(What you will do): Only the line containing "## 8. F38→Y" and the lines after it, through the end of the entries, should be output exactly.

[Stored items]
+===+

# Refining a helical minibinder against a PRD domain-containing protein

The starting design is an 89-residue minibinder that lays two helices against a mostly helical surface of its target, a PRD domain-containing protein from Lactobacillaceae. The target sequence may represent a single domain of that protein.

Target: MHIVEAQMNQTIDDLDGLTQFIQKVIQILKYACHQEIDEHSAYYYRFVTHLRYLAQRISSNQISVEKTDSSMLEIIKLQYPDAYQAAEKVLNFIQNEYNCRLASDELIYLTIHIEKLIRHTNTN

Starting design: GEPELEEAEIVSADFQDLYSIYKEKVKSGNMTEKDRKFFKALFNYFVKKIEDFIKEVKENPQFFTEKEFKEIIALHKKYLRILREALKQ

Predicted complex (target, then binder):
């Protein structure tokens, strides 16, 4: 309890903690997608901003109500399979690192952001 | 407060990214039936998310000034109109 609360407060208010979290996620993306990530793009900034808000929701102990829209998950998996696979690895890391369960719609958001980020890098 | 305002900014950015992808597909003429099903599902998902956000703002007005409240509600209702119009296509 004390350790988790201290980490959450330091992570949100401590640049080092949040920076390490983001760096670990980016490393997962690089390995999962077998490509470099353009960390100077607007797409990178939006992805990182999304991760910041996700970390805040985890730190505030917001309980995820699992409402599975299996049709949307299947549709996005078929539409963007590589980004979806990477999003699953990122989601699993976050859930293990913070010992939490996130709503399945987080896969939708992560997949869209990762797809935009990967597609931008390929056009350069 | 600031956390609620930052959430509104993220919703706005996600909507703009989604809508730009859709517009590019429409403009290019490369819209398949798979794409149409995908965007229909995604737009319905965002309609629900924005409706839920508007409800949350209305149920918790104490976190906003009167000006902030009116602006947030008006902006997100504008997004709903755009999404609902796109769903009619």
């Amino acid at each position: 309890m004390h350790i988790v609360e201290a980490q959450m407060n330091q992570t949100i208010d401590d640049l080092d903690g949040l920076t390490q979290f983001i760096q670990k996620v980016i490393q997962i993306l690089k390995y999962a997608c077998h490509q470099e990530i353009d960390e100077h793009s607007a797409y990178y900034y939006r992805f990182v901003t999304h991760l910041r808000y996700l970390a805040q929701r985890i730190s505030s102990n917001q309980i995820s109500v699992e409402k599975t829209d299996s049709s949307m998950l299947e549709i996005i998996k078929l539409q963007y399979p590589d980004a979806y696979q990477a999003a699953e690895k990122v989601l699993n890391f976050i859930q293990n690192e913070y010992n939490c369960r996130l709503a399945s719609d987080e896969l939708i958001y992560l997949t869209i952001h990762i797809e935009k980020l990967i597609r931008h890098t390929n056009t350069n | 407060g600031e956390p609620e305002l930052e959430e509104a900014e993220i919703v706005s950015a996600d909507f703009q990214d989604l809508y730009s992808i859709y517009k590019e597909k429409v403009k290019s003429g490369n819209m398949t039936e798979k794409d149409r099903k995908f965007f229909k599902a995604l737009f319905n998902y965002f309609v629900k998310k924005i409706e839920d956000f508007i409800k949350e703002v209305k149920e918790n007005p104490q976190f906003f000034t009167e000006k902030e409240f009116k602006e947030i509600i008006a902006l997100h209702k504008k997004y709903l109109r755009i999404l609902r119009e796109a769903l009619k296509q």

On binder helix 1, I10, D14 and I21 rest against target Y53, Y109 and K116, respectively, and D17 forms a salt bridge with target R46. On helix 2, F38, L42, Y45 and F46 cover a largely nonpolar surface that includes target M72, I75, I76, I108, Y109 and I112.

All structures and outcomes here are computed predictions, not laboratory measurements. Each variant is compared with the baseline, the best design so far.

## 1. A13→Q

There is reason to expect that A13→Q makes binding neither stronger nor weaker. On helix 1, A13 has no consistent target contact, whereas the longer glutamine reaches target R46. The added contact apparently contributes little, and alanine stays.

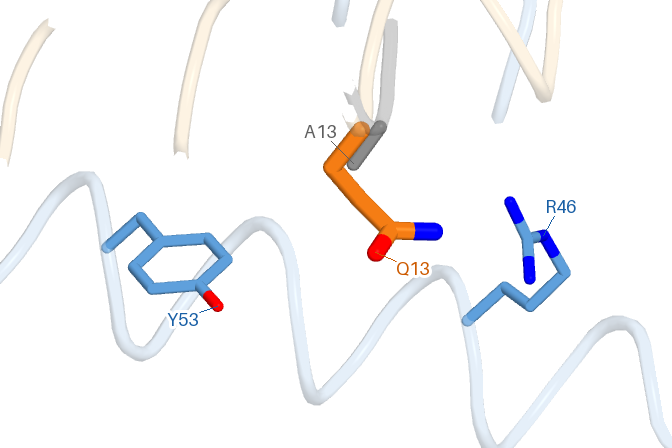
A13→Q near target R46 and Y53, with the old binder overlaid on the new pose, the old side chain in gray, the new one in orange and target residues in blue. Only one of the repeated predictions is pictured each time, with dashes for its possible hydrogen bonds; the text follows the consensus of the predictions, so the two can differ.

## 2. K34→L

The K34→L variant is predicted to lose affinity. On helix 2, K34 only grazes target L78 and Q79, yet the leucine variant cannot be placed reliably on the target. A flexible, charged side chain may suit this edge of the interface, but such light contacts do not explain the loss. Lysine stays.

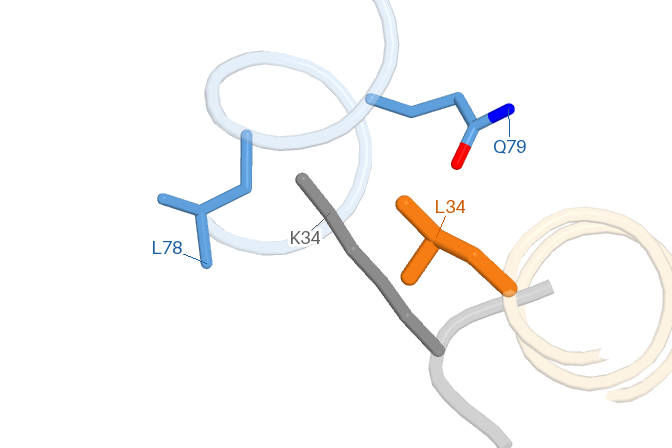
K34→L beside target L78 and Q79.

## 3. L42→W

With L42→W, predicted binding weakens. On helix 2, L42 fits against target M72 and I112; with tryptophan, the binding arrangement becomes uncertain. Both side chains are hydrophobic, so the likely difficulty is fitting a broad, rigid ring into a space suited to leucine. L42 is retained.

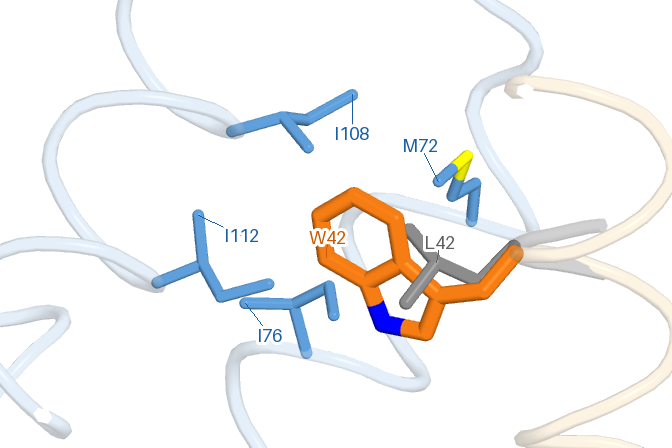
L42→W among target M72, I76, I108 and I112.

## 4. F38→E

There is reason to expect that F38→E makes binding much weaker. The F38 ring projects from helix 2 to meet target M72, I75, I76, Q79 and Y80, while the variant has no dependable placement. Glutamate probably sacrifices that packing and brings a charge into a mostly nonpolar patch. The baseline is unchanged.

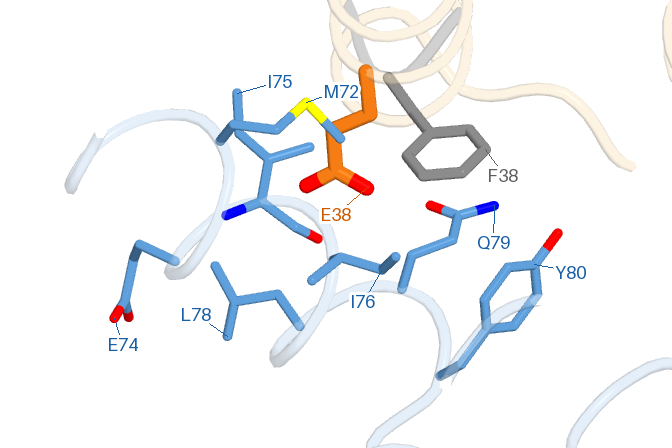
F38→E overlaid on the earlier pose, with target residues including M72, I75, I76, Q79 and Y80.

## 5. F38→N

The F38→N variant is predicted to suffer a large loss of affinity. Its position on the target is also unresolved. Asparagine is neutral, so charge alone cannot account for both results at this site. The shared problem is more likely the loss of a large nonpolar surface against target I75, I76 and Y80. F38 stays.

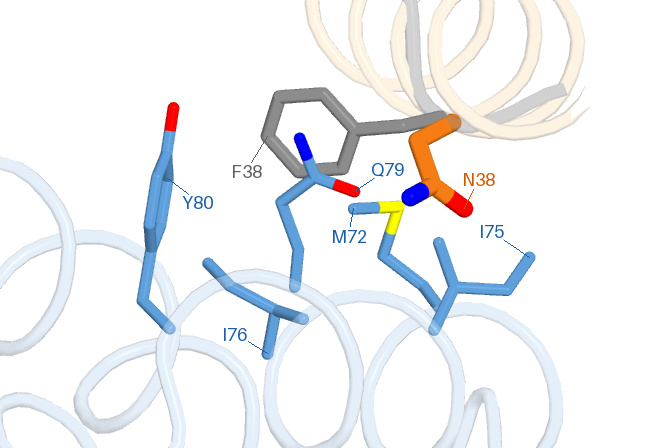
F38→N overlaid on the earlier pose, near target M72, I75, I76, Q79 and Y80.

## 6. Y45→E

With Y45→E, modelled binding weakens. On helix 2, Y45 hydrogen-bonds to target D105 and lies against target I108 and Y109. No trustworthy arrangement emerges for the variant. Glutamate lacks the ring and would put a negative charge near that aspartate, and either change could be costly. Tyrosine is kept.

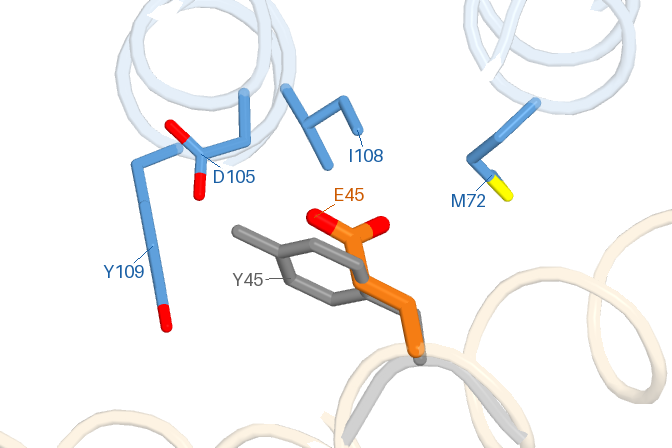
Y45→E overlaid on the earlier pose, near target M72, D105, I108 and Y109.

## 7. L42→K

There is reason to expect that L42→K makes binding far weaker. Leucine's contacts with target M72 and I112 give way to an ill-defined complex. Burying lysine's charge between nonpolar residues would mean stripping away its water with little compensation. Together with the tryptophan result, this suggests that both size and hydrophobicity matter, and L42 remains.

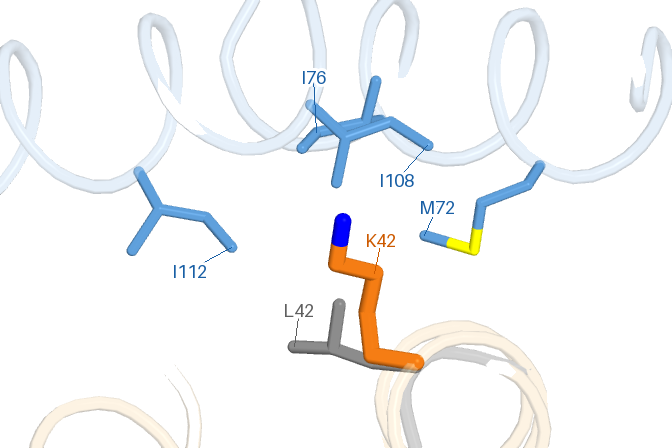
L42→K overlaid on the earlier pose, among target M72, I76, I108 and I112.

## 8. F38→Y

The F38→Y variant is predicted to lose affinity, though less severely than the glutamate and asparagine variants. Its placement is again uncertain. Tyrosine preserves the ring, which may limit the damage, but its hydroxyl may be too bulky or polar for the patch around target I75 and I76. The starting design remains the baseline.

+===+

(Solution):
## 8. F38→Y

The F38→Y variant is predicted to lose affinity, though less severely than the glutamate and asparagine variants. Its placement is again uncertain. Tyrosine preserves the ring, which may limit the damage, but its hydroxyl may be too bulky or polar for the patch around target I75 and I76. The starting design remains the baseline.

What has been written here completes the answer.